To conclude, the dominant female characters in his novel are portrayed and received negatively, and the submissive female characters are portrayed and received positively. Thus, Kesey does not feel as though women should have positions of power, and are better suited as servants to men. This is in complete accordance with the gender roles as they were during the 1950s in America, and thus, with his novel One Flew Over the Cuckoo’s Nest, Kesey advocated for reinforcing traditional gender roles. Writing a novel such as this one at a time when women started going back to work, shows the position women had in society at that time. While women were trying to make their mental health better by finding something that would give them satisfaction in life, men were constantly trying to prove that they were not fit to be leaders. This behaviour of men has had severe consequences for women throughout time, because as of today, women are still seen as ‘the lesser sex’ in the workplace.

Works Cited

Basow, Susan A. Gender Stereotypes: Traditions and Alternatives. 2nd ed., Brooks/Cole Pub,    1986.

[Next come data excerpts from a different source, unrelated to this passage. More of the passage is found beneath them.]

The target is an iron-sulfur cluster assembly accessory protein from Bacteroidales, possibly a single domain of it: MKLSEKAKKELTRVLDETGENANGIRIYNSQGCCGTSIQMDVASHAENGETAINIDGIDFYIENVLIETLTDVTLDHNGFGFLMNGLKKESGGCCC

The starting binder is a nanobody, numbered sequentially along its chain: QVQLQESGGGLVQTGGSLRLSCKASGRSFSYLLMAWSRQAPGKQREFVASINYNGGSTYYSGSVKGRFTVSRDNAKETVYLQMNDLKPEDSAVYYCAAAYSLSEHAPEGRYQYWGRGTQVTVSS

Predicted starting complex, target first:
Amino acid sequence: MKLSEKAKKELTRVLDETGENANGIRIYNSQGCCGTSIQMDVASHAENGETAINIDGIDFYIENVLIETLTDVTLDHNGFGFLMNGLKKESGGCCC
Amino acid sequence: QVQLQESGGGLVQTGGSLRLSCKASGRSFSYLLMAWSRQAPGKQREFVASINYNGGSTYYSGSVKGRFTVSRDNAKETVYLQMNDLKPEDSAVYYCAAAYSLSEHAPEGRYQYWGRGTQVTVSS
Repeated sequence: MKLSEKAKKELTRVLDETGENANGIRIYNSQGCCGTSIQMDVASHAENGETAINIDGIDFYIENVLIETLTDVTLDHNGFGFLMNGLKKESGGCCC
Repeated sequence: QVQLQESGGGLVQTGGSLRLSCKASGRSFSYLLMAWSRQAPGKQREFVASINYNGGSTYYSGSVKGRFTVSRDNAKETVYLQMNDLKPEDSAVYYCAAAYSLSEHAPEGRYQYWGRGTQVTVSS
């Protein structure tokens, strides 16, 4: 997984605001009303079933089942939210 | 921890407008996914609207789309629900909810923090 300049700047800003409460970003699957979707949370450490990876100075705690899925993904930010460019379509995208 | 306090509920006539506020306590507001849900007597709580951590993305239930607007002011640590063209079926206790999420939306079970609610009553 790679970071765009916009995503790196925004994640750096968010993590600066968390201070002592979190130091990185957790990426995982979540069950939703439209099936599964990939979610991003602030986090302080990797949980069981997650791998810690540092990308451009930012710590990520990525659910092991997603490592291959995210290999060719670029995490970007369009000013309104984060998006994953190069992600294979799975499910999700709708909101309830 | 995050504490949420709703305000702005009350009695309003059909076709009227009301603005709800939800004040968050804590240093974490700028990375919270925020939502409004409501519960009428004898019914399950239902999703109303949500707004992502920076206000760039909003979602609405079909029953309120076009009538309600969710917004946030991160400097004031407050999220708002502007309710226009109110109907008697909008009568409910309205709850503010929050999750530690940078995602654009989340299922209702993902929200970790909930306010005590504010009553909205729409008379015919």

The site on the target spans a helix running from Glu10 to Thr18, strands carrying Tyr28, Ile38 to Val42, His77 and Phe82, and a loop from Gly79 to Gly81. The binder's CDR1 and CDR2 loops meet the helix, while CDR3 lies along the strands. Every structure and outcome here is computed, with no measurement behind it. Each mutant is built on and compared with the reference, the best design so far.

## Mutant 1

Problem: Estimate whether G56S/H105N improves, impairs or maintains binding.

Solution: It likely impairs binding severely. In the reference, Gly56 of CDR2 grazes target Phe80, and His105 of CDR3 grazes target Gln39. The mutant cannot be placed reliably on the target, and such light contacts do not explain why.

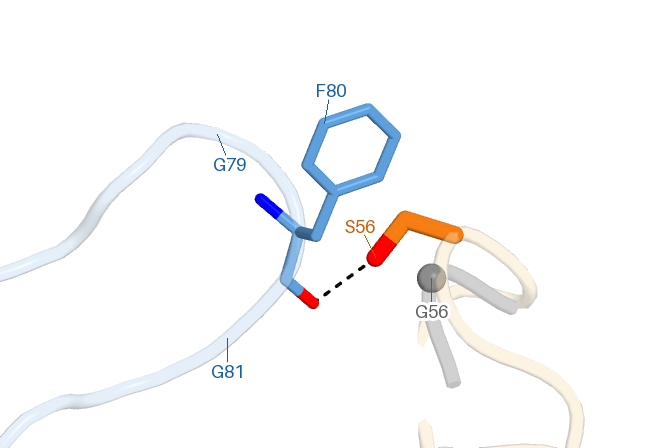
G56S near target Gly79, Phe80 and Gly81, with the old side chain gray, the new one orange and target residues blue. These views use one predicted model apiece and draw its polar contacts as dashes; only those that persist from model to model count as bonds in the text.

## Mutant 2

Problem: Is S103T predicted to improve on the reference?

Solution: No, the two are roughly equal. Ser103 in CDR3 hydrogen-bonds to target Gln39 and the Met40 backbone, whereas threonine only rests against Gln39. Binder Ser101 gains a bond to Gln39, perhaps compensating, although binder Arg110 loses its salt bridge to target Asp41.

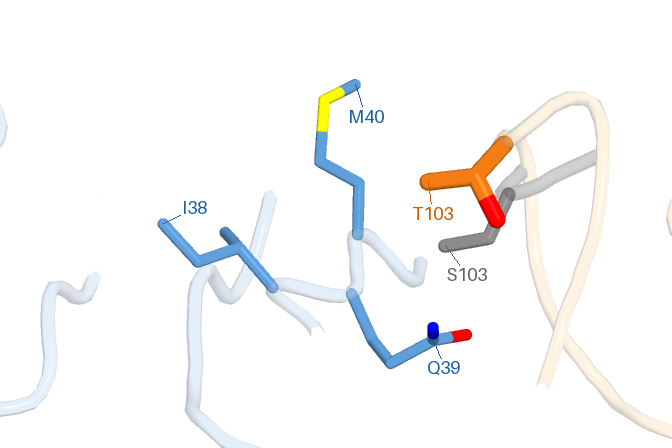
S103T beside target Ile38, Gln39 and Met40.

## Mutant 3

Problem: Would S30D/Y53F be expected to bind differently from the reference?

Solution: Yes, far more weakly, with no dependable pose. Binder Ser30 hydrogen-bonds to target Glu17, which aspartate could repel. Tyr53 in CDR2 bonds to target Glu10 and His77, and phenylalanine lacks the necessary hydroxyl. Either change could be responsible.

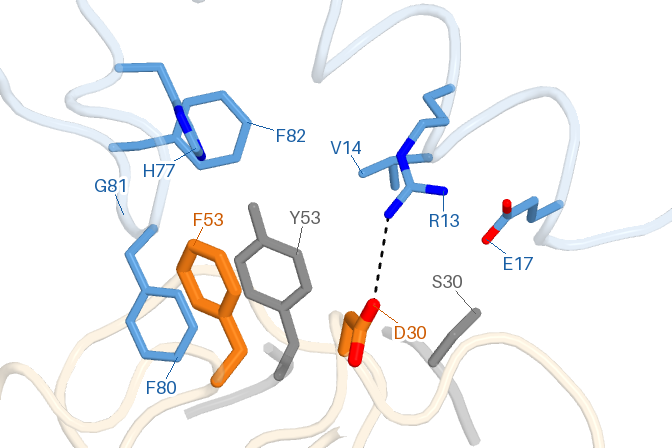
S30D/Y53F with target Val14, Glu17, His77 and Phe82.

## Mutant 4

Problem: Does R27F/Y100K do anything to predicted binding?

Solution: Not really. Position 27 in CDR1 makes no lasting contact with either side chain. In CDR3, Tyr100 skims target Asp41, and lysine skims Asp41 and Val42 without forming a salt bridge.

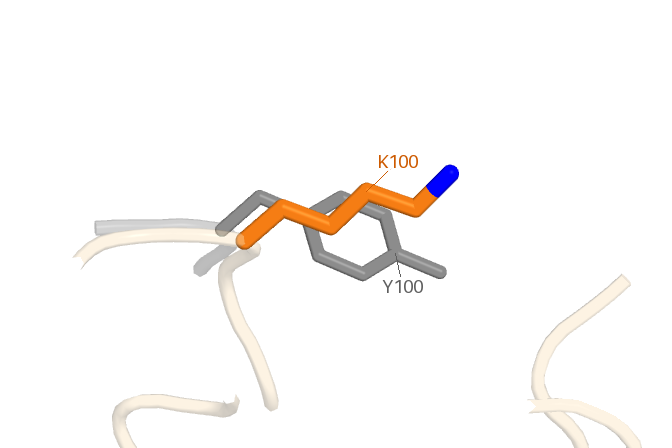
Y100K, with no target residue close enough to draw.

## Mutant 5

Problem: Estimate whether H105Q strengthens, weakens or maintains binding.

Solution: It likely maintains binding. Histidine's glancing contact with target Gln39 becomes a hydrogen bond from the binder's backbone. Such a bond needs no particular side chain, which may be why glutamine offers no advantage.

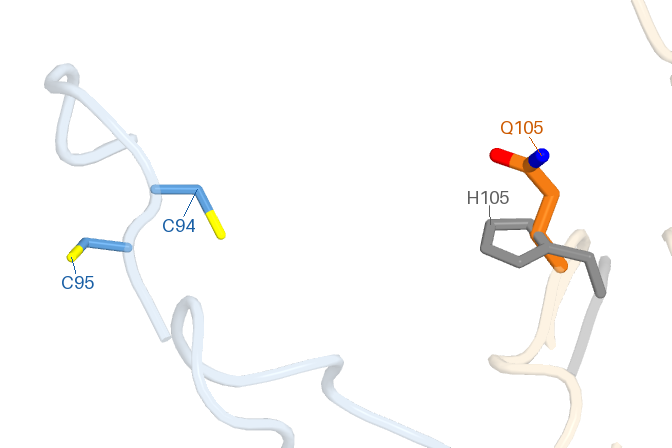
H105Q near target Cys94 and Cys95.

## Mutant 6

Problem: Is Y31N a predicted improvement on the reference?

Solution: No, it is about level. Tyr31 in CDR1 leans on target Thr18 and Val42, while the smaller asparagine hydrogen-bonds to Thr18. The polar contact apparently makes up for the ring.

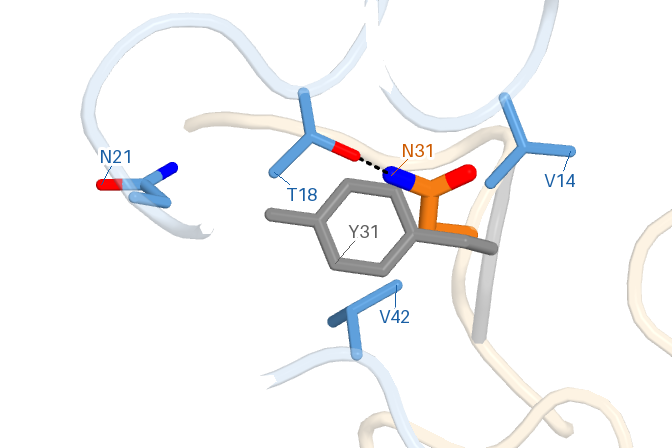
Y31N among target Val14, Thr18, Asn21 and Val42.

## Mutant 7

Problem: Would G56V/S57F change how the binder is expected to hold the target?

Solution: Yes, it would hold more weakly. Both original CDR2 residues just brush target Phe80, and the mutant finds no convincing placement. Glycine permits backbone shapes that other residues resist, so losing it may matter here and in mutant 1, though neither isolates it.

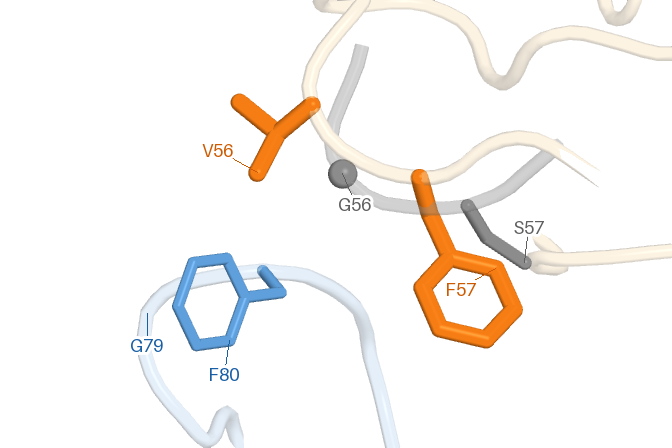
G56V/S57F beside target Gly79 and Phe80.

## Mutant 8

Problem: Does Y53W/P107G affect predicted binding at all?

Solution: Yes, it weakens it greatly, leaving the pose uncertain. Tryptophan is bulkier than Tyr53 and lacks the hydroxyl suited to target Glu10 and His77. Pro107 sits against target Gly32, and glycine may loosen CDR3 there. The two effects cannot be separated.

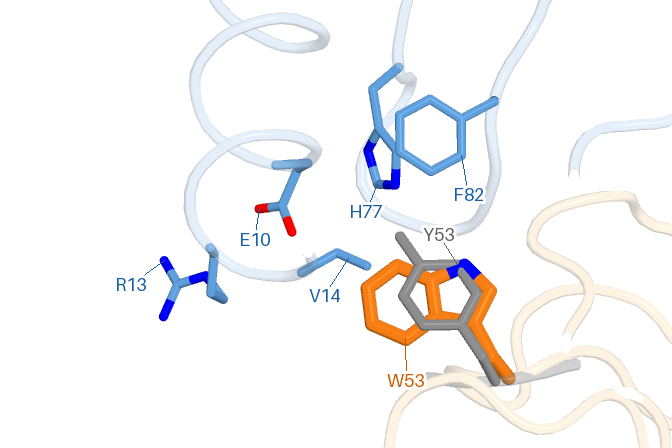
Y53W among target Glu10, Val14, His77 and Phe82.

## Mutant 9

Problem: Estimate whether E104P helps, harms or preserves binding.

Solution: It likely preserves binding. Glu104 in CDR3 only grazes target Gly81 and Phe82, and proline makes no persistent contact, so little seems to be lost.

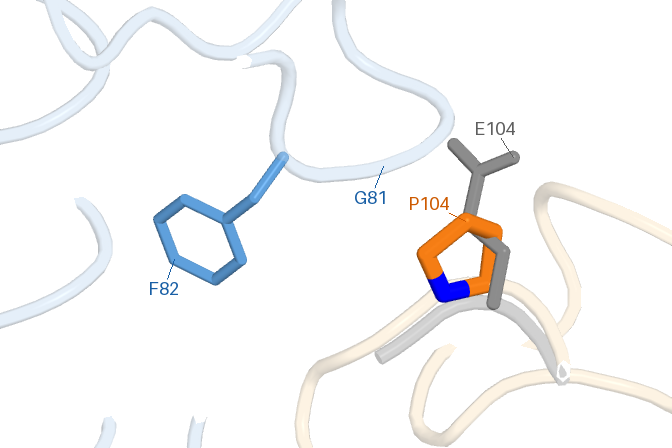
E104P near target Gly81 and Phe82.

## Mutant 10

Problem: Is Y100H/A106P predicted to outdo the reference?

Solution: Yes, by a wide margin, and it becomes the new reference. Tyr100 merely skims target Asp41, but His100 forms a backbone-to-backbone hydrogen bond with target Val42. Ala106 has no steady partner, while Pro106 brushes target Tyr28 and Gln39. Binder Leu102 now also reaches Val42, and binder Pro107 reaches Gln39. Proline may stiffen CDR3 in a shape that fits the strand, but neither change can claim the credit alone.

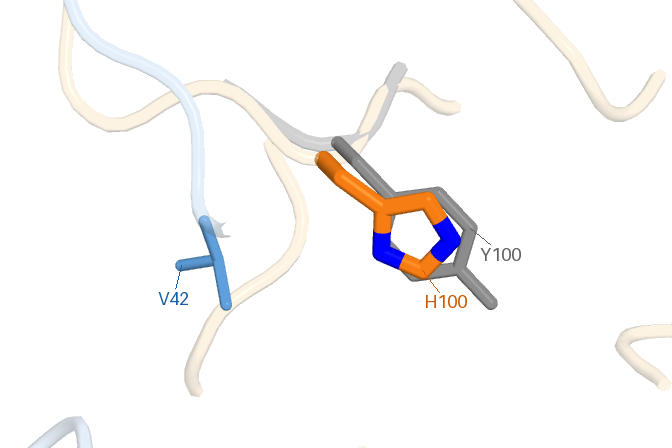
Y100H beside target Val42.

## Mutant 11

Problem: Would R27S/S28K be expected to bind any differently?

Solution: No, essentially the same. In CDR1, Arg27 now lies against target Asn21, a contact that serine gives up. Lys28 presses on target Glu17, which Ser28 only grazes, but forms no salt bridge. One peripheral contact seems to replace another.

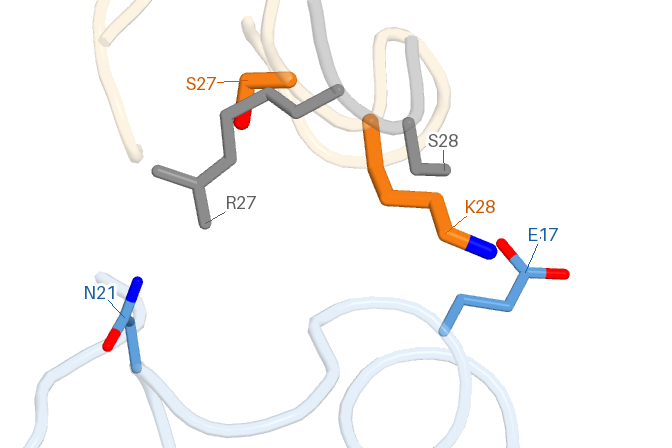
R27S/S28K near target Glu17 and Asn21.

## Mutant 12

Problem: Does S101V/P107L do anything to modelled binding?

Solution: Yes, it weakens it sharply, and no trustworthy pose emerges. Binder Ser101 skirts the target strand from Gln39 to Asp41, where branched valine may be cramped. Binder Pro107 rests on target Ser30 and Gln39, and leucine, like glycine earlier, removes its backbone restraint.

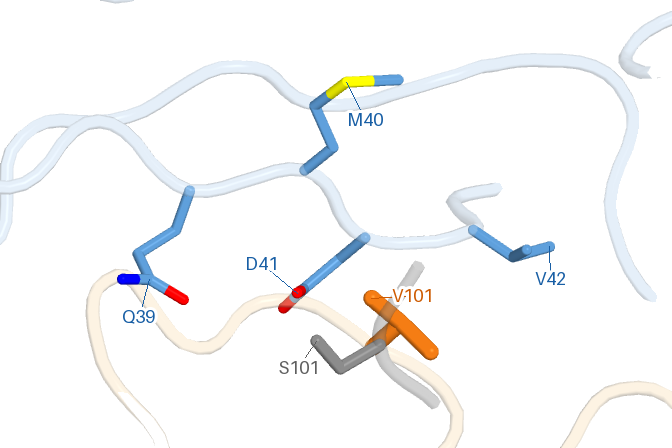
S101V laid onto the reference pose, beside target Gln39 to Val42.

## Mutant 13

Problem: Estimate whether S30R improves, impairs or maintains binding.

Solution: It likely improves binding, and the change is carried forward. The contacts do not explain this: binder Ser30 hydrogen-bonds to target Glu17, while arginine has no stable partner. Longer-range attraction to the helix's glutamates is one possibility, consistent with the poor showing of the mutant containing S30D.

Kesey, K. One Flew Over the Cuckoo’s Nest. Penguin, 1962.

Lamb, Vanessa M. The 19650’s and the 1960’s and the American Woman: The Transition from The ‘housewife’ to The Feminist. History. 2011. Dumas-00680821.

Meloy, M. Fixing Men: Castration, Impotence, and Masculinity in Ken Kesey’s One Flew Over the Cuckoo’s Nest. The Journal of Men’s Studies, vol. 17, No. 1, Men’s Studies Press, 2009.

Napierski-Prancl, M. Role Traps in Ken Kesey’s One Flew Over the Cuckoo’s Nest. Women in Literature: Reading Through the Lens of Gender. Ed. Jerilyn Fisher & Ellen S. Silber. Greenwood Press, 2003.

PCSW. Report of the Presidential Commission on the Status of Women. U.S. Dept of Labor,1963.